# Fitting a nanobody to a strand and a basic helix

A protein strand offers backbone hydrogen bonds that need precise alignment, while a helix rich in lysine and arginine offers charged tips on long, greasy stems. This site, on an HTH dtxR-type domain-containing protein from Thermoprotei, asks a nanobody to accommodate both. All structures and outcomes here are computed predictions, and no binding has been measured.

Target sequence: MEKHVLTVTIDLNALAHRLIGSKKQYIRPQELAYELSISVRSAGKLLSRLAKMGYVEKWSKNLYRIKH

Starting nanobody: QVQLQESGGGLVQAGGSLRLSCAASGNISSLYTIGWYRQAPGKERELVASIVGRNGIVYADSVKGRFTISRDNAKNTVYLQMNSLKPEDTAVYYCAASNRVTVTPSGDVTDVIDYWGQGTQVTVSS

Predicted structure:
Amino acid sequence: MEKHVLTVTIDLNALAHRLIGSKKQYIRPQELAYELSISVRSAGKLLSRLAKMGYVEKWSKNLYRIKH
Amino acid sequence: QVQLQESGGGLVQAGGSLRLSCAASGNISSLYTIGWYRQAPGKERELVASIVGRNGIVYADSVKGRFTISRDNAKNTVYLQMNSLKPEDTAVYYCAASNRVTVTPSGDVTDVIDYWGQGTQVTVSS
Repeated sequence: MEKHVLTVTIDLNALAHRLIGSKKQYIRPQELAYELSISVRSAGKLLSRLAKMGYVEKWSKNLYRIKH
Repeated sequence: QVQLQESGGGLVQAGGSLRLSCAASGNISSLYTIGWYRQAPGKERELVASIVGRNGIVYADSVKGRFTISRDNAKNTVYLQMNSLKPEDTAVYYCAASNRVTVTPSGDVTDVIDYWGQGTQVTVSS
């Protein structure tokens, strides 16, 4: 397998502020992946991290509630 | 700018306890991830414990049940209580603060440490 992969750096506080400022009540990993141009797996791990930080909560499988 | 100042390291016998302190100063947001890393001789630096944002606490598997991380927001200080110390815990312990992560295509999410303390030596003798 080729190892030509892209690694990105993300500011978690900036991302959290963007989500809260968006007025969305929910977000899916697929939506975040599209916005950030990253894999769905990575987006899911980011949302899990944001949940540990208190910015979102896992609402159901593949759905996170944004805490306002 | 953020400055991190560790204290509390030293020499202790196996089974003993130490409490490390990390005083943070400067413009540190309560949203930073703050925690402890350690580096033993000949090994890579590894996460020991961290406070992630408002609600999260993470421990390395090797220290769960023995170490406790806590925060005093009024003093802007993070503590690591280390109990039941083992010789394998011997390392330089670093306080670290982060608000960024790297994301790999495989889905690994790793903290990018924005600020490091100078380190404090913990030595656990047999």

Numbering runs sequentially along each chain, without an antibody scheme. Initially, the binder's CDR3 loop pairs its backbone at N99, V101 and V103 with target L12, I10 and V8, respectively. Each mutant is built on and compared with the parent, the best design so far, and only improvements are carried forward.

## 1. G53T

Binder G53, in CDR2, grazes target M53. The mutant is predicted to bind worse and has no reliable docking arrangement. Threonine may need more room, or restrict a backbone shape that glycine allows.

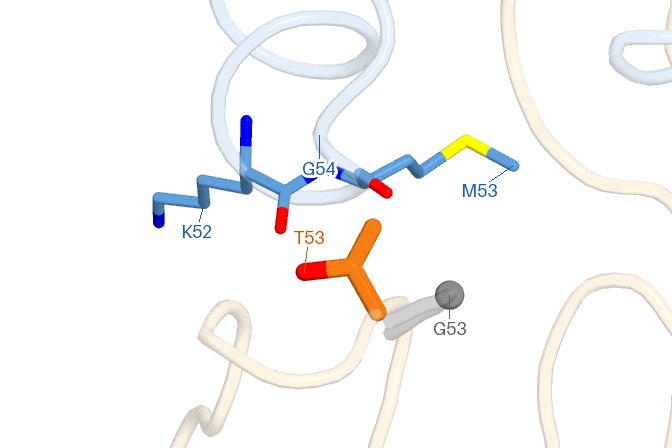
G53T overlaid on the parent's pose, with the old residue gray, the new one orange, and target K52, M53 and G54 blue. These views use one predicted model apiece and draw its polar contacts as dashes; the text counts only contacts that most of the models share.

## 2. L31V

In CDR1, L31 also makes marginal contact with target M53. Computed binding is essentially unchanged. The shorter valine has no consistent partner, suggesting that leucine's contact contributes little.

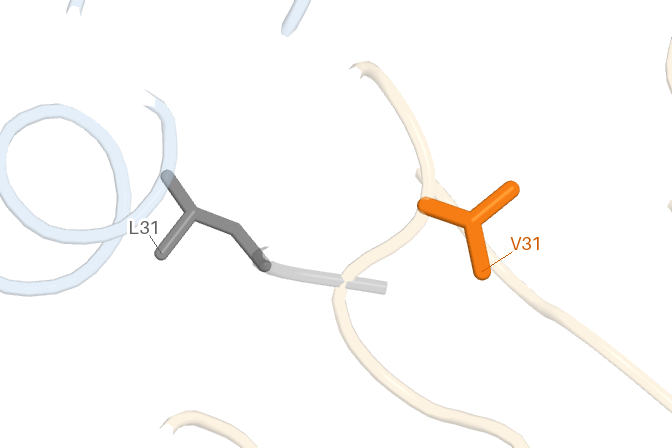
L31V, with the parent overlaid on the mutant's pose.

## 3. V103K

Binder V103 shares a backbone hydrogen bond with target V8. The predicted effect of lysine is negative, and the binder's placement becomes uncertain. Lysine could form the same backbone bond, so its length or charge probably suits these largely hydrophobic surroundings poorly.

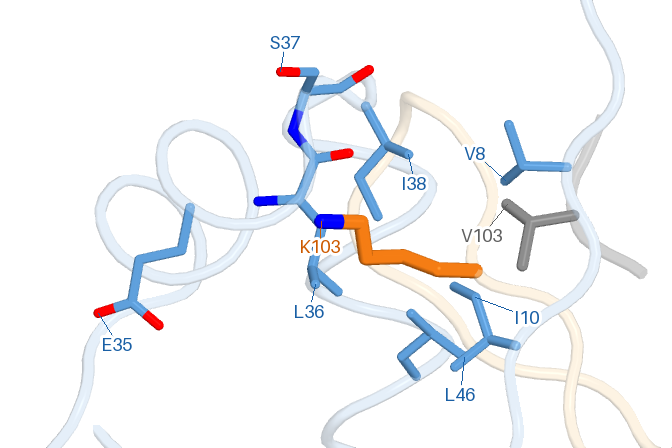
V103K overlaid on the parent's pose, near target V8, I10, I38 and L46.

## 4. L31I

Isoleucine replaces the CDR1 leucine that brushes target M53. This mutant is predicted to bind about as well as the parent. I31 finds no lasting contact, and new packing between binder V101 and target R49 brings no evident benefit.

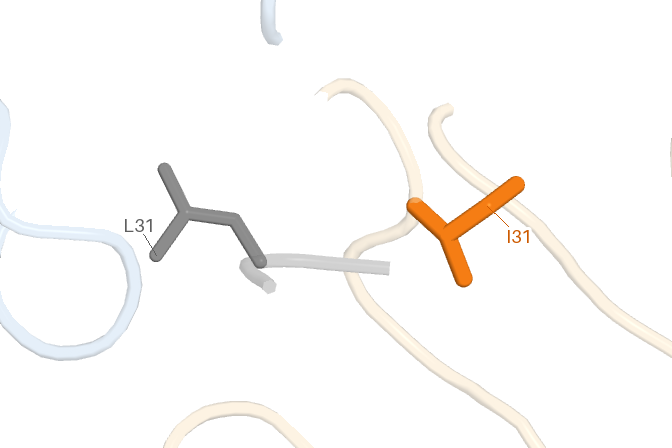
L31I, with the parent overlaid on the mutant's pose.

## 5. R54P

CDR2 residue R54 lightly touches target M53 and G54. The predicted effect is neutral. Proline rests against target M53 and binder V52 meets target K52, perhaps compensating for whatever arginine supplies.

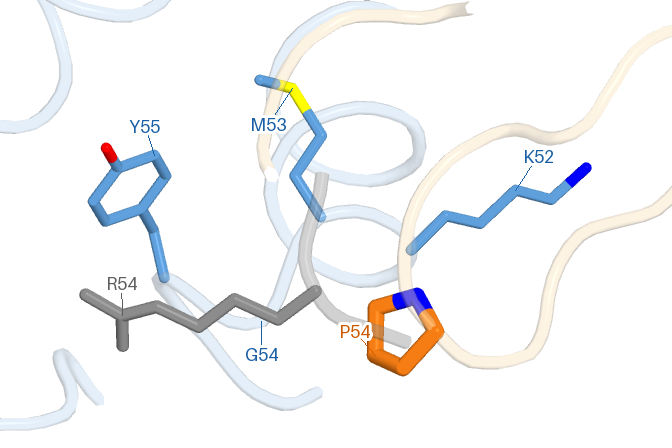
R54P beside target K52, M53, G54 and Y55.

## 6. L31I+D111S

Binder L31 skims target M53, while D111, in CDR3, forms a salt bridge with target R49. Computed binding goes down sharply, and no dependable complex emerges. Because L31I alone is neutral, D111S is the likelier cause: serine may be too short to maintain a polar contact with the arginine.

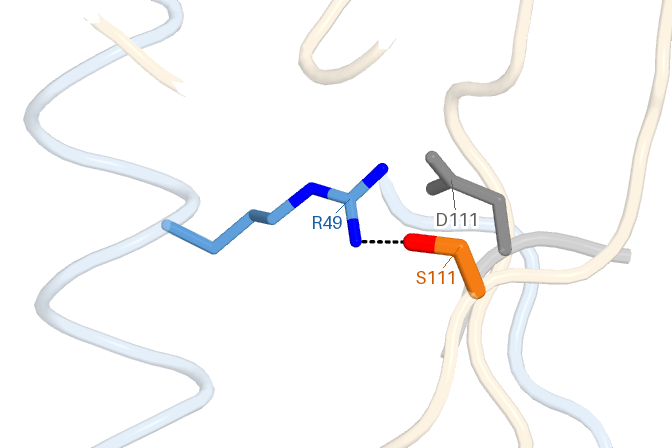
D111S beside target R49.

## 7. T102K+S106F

+ + + +

(EXERCISE DIRECTIONS): State the number of lines in this listing that contain the string "only", and add nothing else.

(SOLUTION FOR THIS EXERCISE): 2